Emergiu uma mudança no instituto da responsabilidade civil fazendo
retornar a responsabilidade objetiva, mas não àquela fundamentada na vingança
e sim, a alicerçada no risco que determinada atividade expõe (Gonçalves: 2009).
Encarada como “risco-proveito”, a responsabilidade objetiva refere-se a
quem aufere os cômodos (lucros) deve suportar os incômodos dos riscos
(Gonçalves: 2009).
Disso se extrai que a existência de desigualdade de poder econômico e a
desproporção de forças entre as pessoas iniciam uma sistemática de cunho
solidarista que converge para o sistema de capitalismo humanista, sem abdicar
da segurança jurídica (Cardoso: 2010), haja vista o artigo 927, parágrafo único
estipular que o dever de repara deve ser especificado em lei, ou se a própria
atividade, por sua natureza, implicar riscos.
CONSIDERAÇÕES FINAIS
Por óbvio, o Capitalismo Humanista visa à intervenção do Estado na
ordem econômica, a fim de garantir um equilíbrio entre os particulares, não
visando à igualdade material pura, mas evitando a desigualdade avassaladora
que fulmina igualmente a liberdade.
Assim, esta forma de intervenção é feita pela construção da norma sobre o
texto, sendo que um dos instrumentos para garantir a efetividade de um
liberalismo saudável é a funcionalização dos institutos de direito privado.

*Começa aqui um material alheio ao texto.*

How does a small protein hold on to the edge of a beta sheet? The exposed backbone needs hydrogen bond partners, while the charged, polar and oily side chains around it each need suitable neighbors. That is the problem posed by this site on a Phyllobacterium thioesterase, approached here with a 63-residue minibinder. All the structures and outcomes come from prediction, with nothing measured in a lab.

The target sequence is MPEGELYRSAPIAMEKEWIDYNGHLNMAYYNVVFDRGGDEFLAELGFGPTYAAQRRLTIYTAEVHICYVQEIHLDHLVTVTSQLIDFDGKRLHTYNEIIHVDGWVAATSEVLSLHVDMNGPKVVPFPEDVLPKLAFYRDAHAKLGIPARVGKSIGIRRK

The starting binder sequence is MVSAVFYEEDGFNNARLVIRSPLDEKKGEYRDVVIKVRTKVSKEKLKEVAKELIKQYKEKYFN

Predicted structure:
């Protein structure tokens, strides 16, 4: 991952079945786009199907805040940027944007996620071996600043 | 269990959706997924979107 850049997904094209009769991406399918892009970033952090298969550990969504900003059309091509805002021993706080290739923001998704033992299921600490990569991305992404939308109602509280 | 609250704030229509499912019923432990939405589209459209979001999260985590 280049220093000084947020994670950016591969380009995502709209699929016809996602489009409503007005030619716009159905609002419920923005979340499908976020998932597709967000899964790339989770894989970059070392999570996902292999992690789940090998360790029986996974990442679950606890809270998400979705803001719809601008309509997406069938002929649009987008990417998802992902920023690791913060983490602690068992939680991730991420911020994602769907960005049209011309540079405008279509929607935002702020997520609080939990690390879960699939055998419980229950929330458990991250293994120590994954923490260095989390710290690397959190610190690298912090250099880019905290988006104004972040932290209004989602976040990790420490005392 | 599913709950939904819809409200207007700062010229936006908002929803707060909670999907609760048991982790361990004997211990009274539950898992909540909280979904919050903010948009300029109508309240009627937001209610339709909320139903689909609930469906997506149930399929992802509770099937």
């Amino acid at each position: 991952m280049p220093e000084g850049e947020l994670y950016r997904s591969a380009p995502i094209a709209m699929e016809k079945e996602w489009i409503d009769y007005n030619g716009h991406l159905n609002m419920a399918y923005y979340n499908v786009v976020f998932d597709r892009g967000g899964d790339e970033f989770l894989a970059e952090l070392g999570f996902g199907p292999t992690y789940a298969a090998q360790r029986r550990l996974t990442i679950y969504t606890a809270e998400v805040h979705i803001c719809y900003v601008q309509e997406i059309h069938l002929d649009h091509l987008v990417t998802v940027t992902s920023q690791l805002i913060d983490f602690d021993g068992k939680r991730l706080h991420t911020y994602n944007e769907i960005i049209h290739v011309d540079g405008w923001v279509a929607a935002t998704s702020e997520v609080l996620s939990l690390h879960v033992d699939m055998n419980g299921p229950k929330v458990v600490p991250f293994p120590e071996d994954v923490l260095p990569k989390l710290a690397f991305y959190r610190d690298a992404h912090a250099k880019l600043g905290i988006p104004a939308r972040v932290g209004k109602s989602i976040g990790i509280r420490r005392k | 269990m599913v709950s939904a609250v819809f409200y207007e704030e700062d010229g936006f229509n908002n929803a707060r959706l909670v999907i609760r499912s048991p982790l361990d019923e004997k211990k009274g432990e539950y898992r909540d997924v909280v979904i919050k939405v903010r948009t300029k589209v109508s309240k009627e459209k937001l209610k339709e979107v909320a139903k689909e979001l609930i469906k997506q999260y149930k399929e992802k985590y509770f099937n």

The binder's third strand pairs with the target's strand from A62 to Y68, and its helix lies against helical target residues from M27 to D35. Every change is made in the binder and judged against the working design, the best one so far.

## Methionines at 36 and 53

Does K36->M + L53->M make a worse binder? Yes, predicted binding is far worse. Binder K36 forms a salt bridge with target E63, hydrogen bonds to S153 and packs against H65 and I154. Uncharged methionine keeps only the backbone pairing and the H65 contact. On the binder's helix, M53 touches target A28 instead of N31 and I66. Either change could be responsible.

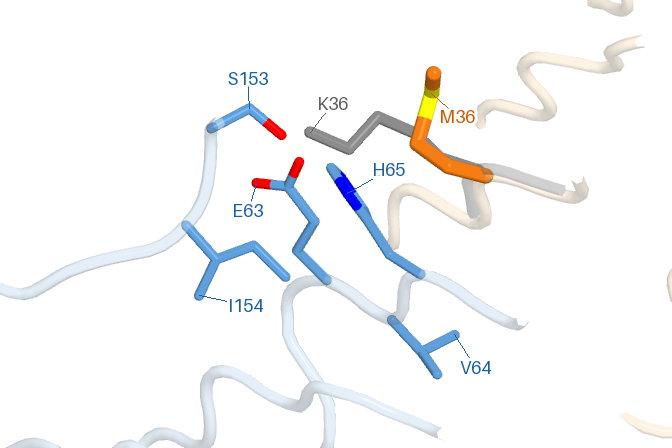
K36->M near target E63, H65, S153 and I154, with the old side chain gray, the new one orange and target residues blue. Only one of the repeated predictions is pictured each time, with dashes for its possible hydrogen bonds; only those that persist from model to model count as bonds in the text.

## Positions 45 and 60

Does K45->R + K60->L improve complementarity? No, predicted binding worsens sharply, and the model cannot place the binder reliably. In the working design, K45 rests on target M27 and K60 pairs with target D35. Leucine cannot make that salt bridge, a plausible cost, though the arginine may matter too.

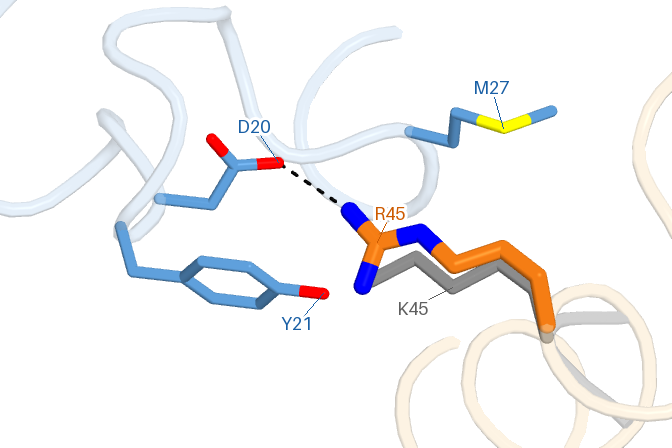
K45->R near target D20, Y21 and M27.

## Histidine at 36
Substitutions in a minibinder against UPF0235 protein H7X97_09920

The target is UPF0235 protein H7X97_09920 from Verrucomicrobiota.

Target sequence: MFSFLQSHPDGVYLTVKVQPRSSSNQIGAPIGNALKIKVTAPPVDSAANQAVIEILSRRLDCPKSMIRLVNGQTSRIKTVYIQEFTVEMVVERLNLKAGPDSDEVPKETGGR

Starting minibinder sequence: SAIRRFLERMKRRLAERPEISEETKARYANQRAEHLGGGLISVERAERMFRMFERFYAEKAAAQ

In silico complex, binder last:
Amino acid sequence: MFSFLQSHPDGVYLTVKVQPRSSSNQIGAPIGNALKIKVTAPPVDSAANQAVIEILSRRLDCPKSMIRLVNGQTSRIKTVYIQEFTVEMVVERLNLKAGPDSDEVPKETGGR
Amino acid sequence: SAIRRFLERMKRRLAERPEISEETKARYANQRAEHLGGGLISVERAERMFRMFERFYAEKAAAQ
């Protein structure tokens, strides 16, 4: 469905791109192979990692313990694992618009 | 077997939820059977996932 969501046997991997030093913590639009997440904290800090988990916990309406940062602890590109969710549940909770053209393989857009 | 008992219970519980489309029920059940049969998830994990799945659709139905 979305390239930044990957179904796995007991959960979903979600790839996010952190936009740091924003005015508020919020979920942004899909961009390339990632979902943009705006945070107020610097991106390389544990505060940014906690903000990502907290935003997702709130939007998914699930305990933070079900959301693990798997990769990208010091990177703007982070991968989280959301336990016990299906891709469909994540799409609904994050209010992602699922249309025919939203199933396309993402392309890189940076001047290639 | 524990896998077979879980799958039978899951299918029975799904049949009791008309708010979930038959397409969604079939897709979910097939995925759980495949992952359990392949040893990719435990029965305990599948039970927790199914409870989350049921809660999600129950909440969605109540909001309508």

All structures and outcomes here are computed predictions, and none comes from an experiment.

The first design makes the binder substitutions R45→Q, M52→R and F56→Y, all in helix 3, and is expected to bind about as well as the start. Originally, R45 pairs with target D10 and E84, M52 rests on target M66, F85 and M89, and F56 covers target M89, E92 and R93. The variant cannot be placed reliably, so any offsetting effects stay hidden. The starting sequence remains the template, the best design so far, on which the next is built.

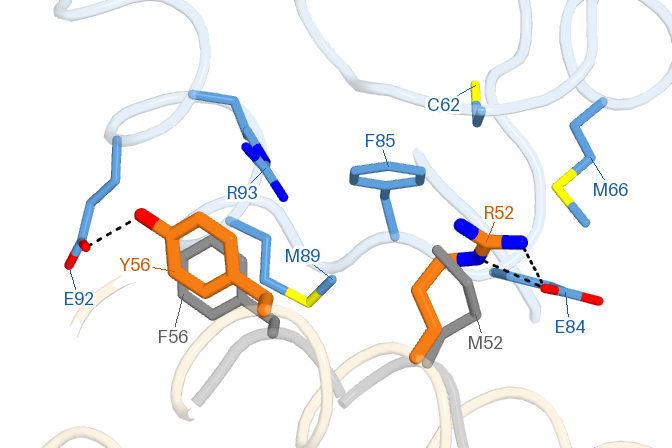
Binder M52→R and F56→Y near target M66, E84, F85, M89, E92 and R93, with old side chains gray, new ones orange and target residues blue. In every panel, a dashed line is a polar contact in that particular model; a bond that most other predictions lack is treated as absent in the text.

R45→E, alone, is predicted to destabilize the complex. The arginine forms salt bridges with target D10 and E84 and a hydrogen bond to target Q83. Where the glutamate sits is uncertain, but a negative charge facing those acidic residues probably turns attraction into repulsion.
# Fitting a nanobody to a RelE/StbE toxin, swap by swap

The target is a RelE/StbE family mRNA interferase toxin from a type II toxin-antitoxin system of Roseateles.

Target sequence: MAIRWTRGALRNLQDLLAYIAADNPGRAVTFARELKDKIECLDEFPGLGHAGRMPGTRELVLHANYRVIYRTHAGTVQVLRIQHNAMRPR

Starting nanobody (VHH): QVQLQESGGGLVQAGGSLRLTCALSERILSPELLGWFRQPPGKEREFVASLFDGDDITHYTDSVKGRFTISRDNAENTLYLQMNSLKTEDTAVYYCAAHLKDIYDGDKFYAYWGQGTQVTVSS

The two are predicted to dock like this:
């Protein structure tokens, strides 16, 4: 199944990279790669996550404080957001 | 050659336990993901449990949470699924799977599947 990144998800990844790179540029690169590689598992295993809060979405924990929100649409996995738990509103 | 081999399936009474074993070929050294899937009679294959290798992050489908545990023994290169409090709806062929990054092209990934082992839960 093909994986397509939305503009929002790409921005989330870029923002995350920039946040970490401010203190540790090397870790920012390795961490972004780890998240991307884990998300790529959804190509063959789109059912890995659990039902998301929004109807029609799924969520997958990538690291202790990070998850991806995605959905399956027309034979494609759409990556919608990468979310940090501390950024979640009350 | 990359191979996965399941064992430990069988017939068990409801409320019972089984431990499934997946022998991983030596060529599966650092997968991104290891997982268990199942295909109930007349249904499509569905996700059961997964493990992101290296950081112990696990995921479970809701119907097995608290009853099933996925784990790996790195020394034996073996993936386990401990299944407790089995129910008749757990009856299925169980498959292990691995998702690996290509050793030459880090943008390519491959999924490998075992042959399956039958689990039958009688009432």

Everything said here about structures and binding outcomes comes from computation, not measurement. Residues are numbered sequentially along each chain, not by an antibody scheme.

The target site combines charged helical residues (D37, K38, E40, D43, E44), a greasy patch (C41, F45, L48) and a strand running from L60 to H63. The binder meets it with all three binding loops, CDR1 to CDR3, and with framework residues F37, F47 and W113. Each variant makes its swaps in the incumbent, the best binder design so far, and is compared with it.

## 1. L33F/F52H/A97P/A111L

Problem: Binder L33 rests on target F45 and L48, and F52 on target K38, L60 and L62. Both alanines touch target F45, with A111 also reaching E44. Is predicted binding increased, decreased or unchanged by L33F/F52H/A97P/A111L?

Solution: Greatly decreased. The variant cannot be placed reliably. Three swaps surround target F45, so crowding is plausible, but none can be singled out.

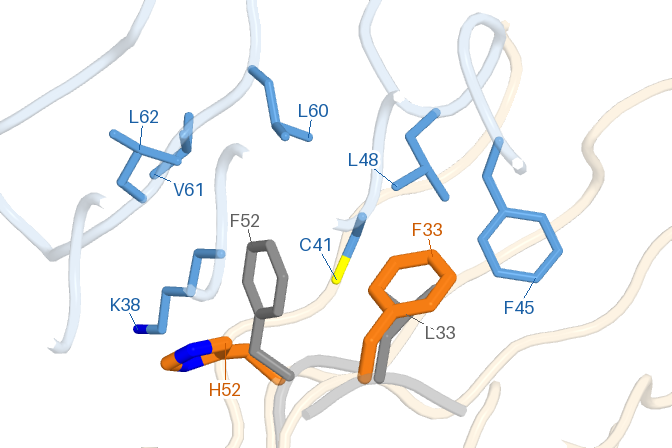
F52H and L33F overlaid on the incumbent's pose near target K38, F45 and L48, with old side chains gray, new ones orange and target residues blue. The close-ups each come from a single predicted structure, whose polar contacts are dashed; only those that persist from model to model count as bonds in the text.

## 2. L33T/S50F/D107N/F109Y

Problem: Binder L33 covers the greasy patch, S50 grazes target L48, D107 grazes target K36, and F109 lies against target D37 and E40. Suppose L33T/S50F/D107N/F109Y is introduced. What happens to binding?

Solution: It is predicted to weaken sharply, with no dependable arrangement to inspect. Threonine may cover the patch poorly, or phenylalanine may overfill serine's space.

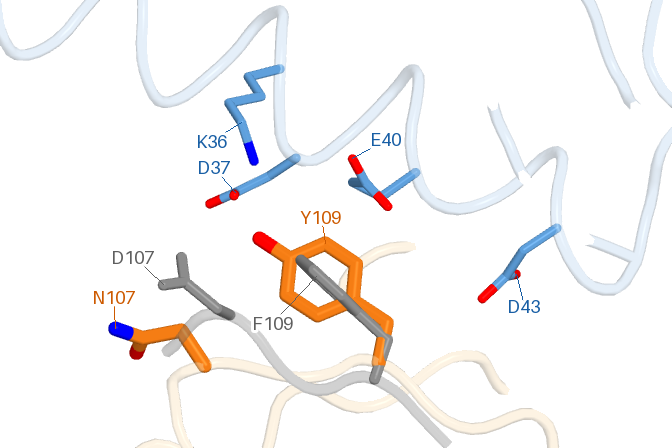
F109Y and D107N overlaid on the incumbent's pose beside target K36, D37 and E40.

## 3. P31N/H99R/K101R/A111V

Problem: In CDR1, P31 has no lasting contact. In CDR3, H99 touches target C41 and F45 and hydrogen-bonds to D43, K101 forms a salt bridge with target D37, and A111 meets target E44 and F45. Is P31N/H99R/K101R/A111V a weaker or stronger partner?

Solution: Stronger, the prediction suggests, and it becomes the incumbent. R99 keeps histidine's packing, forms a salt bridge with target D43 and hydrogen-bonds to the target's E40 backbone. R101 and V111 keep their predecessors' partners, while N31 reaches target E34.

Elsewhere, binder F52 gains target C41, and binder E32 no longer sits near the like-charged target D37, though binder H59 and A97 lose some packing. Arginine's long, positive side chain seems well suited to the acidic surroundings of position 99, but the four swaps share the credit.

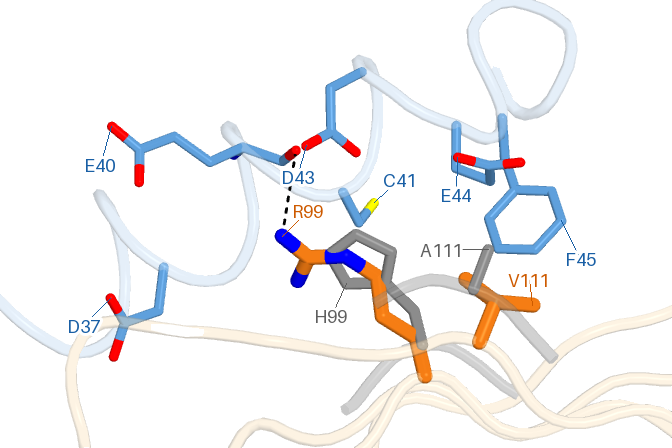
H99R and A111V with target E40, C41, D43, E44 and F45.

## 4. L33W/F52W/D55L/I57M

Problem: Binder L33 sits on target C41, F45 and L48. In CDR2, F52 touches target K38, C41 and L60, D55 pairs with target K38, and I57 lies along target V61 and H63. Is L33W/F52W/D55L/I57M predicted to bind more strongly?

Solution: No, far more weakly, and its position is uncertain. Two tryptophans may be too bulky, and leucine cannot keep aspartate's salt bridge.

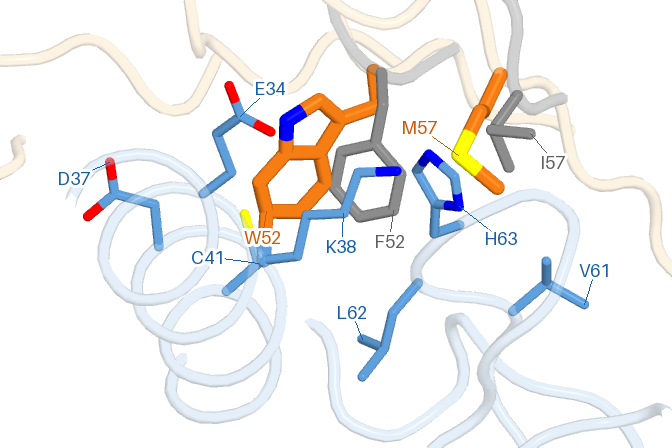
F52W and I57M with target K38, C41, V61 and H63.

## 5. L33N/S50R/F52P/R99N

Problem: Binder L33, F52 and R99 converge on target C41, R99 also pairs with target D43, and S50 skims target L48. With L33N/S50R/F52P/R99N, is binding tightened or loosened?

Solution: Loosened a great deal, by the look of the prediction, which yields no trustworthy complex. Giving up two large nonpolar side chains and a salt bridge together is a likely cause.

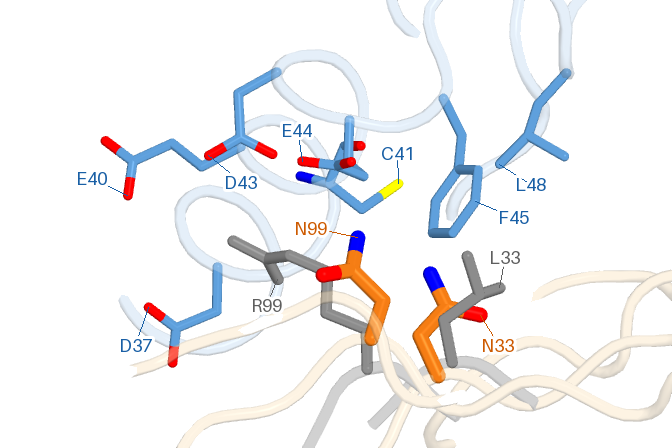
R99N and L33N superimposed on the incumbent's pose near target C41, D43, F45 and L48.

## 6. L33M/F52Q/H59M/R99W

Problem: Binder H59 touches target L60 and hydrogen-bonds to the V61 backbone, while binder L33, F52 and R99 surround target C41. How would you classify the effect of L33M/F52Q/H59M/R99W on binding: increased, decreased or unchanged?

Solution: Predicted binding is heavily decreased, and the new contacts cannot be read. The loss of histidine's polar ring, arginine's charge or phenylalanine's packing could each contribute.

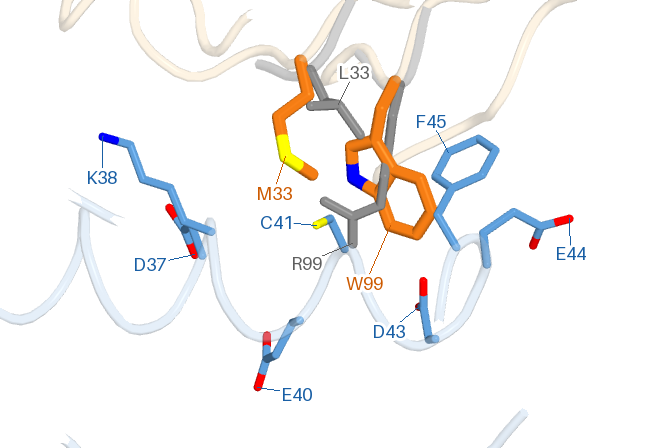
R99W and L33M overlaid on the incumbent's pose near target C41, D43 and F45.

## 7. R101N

Hodiernamente, o Direito Privado tem passado por um incurso do Direito
Público, e isso faz com que determinados institutos do Direito Privado tenham de
ser reconstruídos para dar azo ao Capitalismo Humanista. Dessa forma, a função
social que cada instituto possui revela o verdadeiro papel que ele deve
desempenhar para a construção de uma sociedade livre, justa e solidária.
Nesse sentido, propriedade, empresa, contrato e responsabilidade objetiva
são institutos essencialmente capitalistas e a funcionalização social destes
institutos deve ser almejada com o intuito de promover o desenvolvimento de
cada ser humano com a preservação da Dignidade da Pessoa Humana.
Portanto, o debate político-jurídico deve buscar o consenso sem calar o
dissenso, mantendo viva a democracia, para que todo ser humano tenha
liberdade e igualdade, o que não significa a inexistência de assimetrias, mas a
presença delas de forma que não seja avassaladora e fulmine a liberdade. Dessa
forma, Capitalismo Humanista significa ter liberdade moderada pela fraternidade
que resultará, inexoravelmente, na igualdade.